- Opening Delimiter -

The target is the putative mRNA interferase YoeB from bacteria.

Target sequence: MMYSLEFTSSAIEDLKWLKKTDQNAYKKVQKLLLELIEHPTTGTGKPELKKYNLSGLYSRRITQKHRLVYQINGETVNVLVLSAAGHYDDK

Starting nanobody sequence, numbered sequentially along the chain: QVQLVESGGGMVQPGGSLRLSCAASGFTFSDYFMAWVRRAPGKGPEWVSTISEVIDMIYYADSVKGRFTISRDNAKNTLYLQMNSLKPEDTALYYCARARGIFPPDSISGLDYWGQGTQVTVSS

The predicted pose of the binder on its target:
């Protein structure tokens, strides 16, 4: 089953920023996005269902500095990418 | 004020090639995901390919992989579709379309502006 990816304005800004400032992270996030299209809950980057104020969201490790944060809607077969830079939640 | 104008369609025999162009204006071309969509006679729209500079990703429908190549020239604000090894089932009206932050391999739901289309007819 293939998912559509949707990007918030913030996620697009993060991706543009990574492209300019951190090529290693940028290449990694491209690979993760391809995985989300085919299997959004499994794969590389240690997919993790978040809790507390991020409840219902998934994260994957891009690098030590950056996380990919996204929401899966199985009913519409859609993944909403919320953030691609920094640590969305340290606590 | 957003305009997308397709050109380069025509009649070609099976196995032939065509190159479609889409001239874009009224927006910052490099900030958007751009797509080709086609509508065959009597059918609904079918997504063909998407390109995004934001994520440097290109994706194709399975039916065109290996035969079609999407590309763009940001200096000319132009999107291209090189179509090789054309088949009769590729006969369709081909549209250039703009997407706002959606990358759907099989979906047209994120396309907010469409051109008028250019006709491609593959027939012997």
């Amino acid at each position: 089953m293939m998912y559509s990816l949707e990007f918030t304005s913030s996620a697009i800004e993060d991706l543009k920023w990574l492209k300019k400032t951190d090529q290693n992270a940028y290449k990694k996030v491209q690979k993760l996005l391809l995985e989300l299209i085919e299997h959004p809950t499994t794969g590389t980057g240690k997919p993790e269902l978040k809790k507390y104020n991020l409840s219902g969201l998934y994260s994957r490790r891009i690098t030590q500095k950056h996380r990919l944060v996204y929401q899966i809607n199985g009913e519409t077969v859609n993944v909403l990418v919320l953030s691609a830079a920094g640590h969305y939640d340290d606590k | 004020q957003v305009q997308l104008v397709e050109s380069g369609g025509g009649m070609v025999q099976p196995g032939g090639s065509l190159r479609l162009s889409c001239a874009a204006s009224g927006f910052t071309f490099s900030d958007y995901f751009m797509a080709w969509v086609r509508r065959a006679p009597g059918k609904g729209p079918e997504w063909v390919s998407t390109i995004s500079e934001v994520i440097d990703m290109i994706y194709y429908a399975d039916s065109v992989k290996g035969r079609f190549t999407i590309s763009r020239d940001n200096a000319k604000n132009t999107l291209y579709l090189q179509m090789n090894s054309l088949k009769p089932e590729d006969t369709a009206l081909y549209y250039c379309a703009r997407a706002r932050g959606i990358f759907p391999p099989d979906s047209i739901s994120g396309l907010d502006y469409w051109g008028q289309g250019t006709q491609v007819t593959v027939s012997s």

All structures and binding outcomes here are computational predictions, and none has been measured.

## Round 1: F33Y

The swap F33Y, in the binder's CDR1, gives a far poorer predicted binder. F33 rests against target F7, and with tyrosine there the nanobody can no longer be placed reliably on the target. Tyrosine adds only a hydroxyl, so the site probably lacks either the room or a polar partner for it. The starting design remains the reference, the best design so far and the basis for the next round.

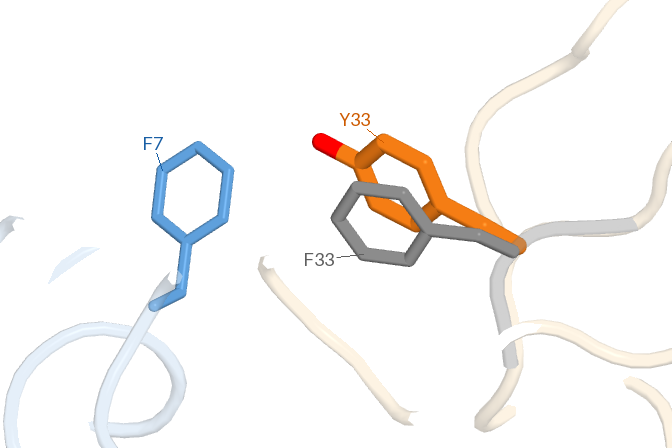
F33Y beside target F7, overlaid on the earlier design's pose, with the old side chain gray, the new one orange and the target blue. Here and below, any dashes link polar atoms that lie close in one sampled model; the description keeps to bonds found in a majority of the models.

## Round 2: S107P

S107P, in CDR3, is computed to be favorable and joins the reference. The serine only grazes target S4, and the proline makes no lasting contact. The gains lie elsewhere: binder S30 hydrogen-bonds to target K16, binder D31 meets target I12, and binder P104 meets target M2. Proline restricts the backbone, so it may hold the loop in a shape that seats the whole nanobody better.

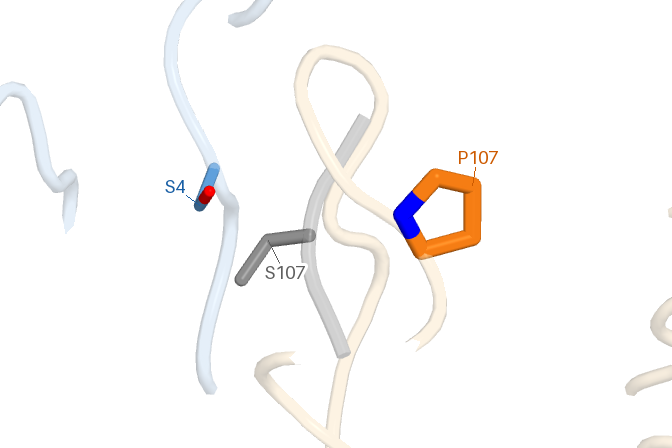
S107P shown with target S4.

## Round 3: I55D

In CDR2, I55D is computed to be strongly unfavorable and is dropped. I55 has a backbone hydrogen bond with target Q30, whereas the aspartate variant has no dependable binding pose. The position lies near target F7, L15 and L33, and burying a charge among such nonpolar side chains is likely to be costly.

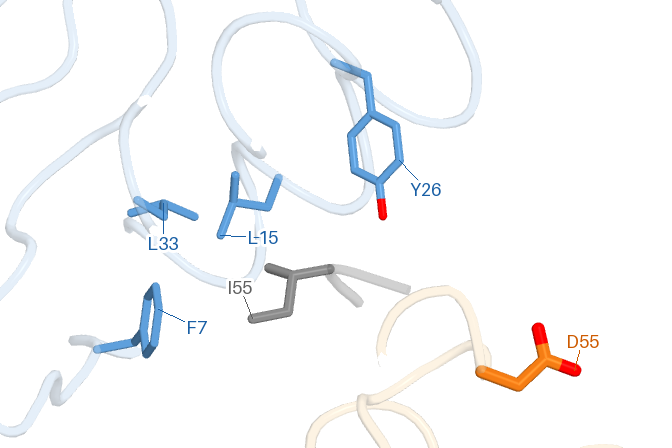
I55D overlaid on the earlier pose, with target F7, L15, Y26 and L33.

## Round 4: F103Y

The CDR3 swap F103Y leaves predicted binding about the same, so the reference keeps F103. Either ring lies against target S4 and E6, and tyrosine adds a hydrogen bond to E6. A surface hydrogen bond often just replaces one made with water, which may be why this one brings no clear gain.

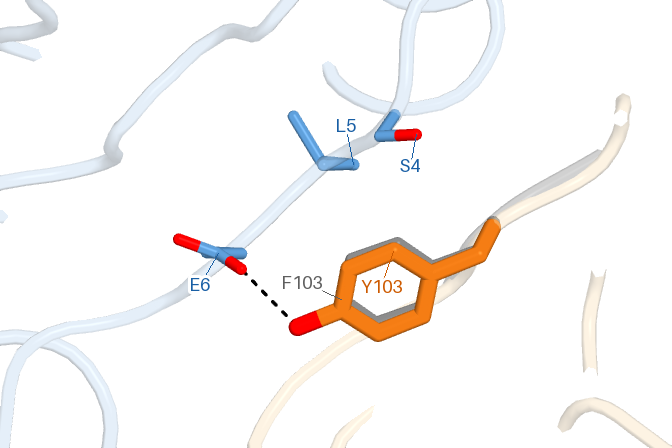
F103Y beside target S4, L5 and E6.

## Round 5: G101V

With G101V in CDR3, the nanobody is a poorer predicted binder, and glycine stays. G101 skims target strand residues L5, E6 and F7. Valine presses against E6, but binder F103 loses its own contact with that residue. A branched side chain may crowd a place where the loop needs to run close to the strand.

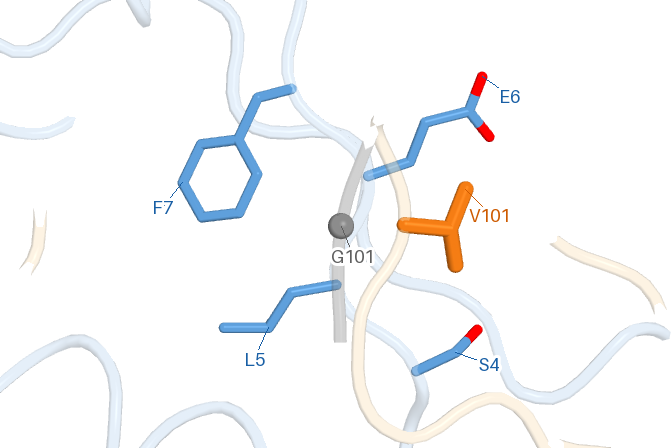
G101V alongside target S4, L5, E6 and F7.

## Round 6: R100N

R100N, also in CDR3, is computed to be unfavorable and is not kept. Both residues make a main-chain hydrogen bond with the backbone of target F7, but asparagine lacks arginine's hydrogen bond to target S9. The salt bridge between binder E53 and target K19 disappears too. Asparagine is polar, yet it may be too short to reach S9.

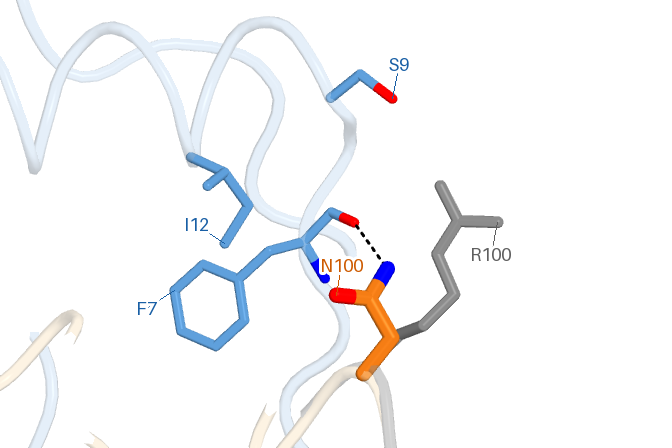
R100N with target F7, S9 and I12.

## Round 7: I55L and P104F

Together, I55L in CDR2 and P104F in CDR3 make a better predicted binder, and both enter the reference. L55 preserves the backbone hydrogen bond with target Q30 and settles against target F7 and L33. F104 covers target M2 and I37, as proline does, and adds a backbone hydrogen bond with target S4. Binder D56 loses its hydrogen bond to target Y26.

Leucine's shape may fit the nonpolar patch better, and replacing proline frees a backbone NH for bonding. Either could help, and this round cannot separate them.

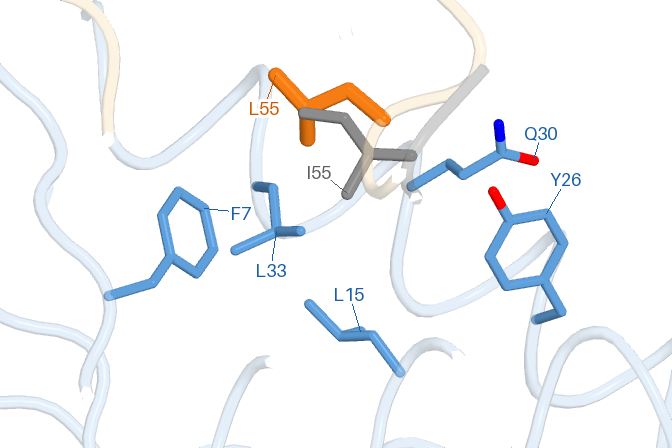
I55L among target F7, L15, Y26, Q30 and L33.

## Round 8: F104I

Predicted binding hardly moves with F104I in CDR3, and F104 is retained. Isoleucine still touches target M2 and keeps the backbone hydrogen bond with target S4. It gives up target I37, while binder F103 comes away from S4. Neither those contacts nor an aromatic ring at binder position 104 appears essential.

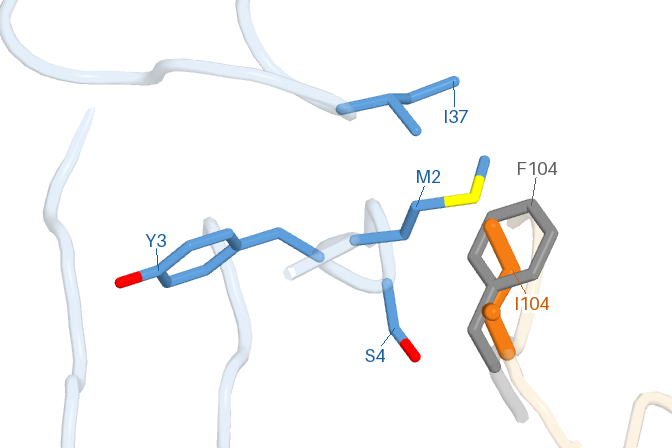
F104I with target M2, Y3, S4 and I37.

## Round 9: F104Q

- Closing Delimiter -

* **WORK TO COMPLETE**:
Return, exactly as they stand, the lines from the start of the records above through the line with "The predicted pose", both ends included, and no other lines.

* **SOLVED EXERCISE**:
The target is the putative mRNA interferase YoeB from bacteria.

Target sequence: MMYSLEFTSSAIEDLKWLKKTDQNAYKKVQKLLLELIEHPTTGTGKPELKKYNLSGLYSRRITQKHRLVYQINGETVNVLVLSAAGHYDDK

Starting nanobody sequence, numbered sequentially along the chain: QVQLVESGGGMVQPGGSLRLSCAASGFTFSDYFMAWVRRAPGKGPEWVSTISEVIDMIYYADSVKGRFTISRDNAKNTLYLQMNSLKPEDTALYYCARARGIFPPDSISGLDYWGQGTQVTVSS

The predicted pose of the binder on its target:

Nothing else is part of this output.